START PROVIDED DATA

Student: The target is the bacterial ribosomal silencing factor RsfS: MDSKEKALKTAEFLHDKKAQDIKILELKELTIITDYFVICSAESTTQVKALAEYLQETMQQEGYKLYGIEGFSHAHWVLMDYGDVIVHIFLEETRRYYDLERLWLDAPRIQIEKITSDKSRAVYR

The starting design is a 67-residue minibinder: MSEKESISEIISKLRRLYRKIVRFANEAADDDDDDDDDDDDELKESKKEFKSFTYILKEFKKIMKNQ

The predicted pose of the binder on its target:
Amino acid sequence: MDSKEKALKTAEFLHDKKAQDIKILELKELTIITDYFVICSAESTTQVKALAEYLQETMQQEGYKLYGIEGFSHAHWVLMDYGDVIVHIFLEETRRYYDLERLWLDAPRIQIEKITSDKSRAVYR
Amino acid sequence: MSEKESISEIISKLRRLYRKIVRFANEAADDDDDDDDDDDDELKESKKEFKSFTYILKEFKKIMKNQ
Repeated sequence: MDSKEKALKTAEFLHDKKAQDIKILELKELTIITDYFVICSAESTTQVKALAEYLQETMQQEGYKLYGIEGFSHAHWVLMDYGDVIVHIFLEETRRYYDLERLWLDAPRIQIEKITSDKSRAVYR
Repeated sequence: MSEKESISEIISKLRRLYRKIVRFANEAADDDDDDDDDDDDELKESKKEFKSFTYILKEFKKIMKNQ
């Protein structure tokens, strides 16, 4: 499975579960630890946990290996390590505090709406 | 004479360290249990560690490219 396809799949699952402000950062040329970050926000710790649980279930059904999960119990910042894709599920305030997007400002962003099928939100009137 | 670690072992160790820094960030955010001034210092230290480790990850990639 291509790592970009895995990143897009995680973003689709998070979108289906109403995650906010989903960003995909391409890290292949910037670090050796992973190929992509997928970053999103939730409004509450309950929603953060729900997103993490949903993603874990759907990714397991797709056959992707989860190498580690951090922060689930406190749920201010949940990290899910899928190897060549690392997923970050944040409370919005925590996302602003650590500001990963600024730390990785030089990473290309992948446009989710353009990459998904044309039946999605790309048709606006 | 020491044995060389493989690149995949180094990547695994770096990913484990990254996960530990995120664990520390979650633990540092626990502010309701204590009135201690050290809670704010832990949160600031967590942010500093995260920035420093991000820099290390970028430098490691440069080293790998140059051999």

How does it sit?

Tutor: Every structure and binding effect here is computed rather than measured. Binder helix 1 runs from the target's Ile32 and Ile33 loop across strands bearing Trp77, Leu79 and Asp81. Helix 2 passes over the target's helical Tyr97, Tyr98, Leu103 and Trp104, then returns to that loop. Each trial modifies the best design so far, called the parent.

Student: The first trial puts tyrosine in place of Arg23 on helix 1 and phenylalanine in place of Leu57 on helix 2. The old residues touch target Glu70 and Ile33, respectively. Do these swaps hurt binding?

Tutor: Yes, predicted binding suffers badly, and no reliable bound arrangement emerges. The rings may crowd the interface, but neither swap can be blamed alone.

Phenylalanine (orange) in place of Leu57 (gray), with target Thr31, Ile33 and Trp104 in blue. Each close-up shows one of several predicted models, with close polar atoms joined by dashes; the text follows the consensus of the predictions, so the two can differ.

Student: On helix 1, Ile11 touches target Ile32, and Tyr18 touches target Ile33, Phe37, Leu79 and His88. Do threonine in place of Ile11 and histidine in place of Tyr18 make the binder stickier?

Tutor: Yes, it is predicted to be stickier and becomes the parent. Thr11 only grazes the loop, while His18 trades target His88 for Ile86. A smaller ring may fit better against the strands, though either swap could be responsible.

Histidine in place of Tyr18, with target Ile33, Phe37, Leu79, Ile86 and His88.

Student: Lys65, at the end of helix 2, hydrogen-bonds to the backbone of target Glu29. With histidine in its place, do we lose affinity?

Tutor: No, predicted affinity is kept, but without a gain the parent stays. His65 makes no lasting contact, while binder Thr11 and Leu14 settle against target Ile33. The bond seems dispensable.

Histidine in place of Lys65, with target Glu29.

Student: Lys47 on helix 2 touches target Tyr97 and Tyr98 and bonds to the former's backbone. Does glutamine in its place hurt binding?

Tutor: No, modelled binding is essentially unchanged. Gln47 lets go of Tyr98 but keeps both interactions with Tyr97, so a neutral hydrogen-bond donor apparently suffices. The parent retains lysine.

END PROVIDED DATA

# PROBLEM REQUIREMENTS
Show the lines above with "backbone".

# SOLUTION
Student: Lys65, at the end of helix 2, hydrogen-bonds to the backbone of target Glu29. With histidine in its place, do we lose affinity?
Student: Lys47 on helix 2 touches target Tyr97 and Tyr98 and bonds to the former's backbone. Does glutamine in its place hurt binding?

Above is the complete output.